» **Required work**
For the records below, output word for word the lines from the one with "Prediction: The combination" up to and including the one with "With LC Pro37". No pictures.

[Dataset items]
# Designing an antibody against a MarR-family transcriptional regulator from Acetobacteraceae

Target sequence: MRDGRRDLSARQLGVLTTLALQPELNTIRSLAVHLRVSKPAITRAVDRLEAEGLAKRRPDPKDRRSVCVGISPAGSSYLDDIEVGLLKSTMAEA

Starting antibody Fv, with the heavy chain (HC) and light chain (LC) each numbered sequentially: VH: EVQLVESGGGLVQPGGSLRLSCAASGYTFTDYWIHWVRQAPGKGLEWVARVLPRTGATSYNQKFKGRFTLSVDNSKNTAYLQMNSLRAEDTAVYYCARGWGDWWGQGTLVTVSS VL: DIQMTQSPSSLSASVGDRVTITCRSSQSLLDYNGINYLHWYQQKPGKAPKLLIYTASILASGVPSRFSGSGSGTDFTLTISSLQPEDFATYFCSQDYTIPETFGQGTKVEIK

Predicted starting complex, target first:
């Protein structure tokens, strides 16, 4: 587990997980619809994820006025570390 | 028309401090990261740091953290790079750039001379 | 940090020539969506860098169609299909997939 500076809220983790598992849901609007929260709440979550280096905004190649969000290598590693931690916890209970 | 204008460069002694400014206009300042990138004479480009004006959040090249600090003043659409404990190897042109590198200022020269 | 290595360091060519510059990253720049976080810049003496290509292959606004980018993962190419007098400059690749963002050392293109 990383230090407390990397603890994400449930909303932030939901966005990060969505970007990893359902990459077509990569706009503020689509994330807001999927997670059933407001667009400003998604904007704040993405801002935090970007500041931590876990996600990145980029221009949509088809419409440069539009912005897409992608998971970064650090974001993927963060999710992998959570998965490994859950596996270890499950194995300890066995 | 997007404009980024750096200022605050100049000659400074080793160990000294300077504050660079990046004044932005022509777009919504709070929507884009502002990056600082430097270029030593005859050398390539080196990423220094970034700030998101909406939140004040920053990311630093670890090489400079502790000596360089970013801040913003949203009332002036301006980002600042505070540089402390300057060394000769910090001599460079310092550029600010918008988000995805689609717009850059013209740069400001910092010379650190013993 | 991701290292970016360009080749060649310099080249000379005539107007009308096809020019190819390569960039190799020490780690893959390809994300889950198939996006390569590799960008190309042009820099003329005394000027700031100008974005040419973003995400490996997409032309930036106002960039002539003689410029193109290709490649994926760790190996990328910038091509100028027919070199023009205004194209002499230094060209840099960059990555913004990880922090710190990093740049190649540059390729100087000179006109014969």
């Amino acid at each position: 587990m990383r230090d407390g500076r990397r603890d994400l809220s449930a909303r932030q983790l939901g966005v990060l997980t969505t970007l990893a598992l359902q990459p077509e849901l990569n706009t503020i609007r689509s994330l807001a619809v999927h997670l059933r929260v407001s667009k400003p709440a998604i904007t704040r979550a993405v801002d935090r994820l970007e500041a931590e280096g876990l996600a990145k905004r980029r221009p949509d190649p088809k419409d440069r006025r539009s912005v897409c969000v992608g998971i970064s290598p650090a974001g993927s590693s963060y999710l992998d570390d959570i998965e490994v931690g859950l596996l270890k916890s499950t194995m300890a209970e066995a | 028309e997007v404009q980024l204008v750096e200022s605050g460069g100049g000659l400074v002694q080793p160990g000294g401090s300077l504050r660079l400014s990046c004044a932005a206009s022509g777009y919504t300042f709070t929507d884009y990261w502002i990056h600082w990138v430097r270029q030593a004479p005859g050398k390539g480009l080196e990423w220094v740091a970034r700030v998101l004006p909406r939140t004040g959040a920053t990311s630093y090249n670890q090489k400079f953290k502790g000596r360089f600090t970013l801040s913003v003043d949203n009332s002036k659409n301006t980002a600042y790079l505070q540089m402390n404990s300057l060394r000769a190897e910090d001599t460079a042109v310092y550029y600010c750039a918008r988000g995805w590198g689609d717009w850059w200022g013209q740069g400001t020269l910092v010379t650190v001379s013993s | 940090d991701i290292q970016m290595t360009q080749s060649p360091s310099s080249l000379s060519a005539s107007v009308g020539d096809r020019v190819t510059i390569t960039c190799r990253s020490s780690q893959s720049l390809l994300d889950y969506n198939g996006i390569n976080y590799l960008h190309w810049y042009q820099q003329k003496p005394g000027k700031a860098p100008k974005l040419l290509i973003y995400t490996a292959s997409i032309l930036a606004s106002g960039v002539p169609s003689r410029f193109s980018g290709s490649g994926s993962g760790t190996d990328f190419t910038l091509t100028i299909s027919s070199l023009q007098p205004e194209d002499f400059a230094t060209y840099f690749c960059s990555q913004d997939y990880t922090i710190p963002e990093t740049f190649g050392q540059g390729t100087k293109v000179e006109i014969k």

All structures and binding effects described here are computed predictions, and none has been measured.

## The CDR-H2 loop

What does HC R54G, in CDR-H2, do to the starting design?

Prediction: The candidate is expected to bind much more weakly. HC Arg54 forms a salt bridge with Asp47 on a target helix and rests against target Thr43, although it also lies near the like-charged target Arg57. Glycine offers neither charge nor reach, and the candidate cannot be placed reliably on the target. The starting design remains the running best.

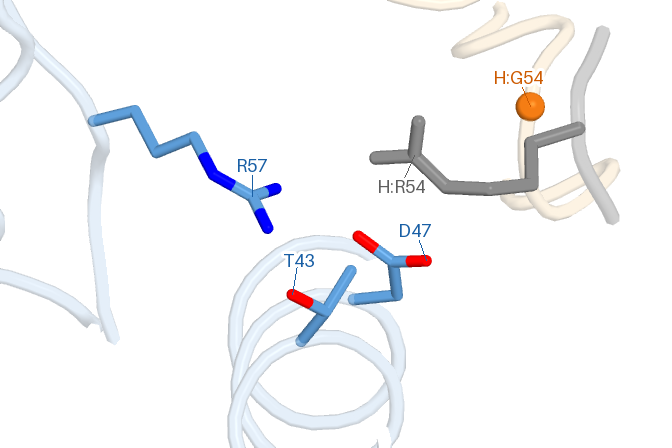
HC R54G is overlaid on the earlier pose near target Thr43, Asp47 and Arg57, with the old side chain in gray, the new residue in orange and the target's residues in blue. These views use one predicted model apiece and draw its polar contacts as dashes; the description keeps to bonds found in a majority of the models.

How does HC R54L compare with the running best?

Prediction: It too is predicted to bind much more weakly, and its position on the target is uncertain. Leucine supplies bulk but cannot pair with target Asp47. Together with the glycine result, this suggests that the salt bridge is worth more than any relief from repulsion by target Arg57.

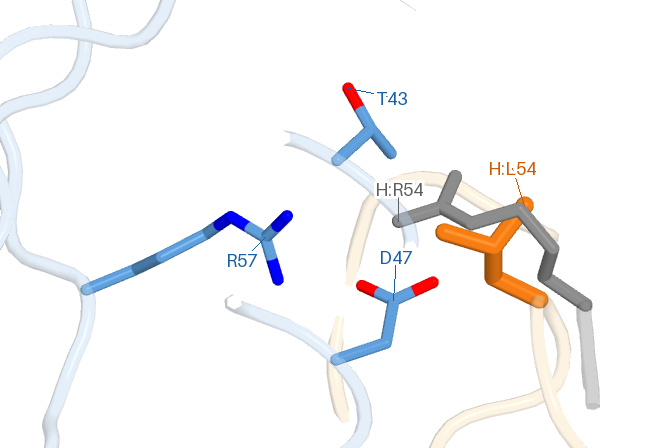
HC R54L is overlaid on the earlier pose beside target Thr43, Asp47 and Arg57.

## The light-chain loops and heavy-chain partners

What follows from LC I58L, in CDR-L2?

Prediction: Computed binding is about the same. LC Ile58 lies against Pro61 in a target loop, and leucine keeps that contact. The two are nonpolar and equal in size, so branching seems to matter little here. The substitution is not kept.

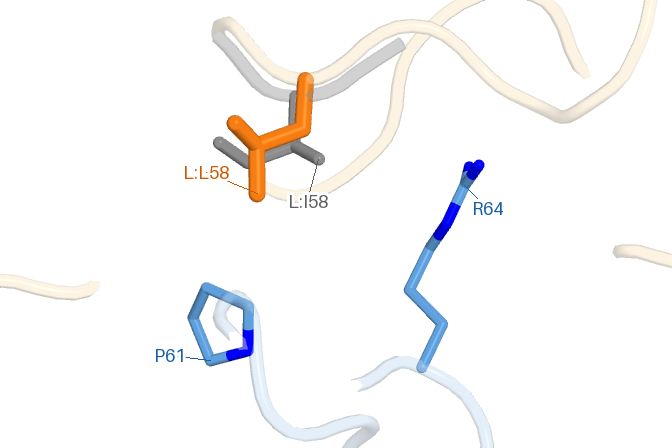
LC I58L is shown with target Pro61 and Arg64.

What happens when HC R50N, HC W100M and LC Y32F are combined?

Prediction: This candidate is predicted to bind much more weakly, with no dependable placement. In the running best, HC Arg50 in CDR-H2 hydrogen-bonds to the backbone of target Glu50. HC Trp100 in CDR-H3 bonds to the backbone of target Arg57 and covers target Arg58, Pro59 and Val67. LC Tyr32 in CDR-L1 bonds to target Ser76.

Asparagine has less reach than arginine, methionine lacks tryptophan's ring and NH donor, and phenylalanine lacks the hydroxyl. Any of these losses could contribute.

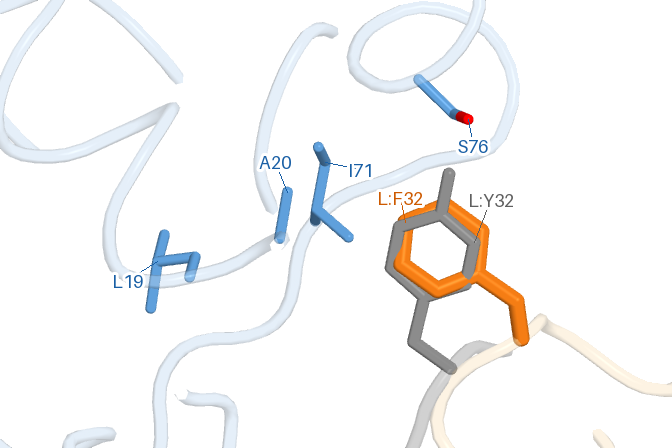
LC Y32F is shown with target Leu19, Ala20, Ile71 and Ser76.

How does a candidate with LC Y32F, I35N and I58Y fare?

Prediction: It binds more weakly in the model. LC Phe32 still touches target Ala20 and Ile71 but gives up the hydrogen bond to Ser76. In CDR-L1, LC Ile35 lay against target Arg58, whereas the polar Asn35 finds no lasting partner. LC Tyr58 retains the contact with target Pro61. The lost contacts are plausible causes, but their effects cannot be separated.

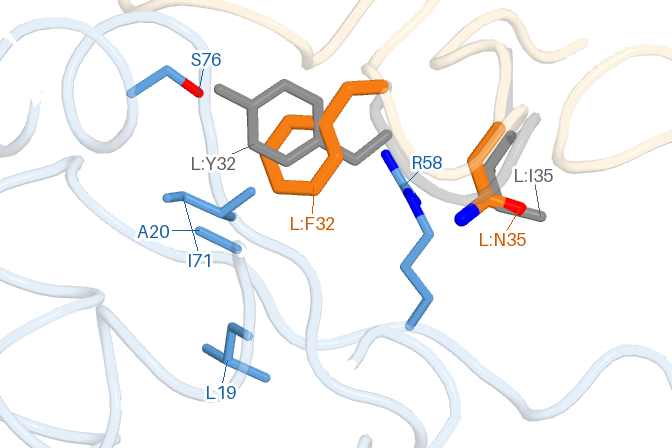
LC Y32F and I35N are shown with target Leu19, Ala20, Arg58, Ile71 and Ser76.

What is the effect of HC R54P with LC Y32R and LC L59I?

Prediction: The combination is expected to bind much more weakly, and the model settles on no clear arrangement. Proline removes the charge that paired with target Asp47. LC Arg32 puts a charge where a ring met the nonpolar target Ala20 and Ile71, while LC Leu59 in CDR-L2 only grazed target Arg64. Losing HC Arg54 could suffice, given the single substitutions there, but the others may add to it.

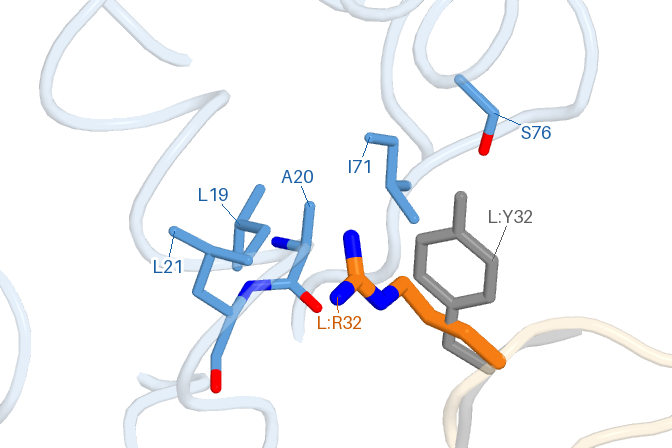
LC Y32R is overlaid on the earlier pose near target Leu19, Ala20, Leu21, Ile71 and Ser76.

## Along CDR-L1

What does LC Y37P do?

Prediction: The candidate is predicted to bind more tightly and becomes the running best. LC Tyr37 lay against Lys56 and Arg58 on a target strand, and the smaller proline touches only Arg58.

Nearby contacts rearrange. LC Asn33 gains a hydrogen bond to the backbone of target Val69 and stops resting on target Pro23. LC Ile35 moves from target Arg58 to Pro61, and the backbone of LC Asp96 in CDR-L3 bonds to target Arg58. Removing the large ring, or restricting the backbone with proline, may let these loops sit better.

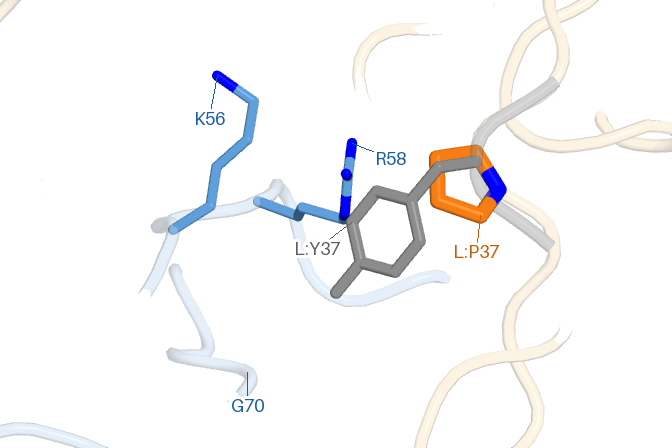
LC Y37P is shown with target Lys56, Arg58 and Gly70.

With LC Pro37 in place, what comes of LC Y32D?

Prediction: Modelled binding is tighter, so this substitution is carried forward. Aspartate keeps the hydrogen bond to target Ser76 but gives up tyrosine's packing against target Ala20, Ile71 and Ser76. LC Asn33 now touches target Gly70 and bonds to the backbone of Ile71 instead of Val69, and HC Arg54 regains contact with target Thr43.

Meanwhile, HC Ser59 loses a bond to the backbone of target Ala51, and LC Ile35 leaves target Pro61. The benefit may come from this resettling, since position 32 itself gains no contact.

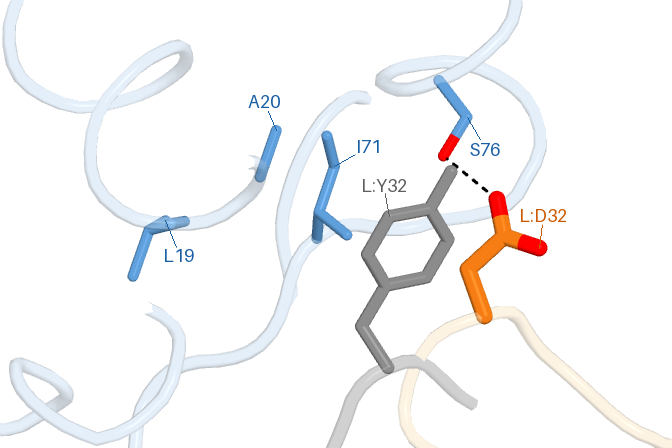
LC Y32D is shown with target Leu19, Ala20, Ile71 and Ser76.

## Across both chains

» **Written answer**
Prediction: The combination is expected to bind much more weakly, and the model settles on no clear arrangement. Proline removes the charge that paired with target Asp47. LC Arg32 puts a charge where a ring met the nonpolar target Ala20 and Ile71, while LC Leu59 in CDR-L2 only grazed target Arg64. Losing HC Arg54 could suffice, given the single substitutions there, but the others may add to it.

LC Y32R is overlaid on the earlier pose near target Leu19, Ala20, Leu21, Ile71 and Ser76.

## Along CDR-L1

What does LC Y37P do?

Prediction: The candidate is predicted to bind more tightly and becomes the running best. LC Tyr37 lay against Lys56 and Arg58 on a target strand, and the smaller proline touches only Arg58.

Nearby contacts rearrange. LC Asn33 gains a hydrogen bond to the backbone of target Val69 and stops resting on target Pro23. LC Ile35 moves from target Arg58 to Pro61, and the backbone of LC Asp96 in CDR-L3 bonds to target Arg58. Removing the large ring, or restricting the backbone with proline, may let these loops sit better.

LC Y37P is shown with target Lys56, Arg58 and Gly70.

With LC Pro37 in place, what comes of LC Y32D?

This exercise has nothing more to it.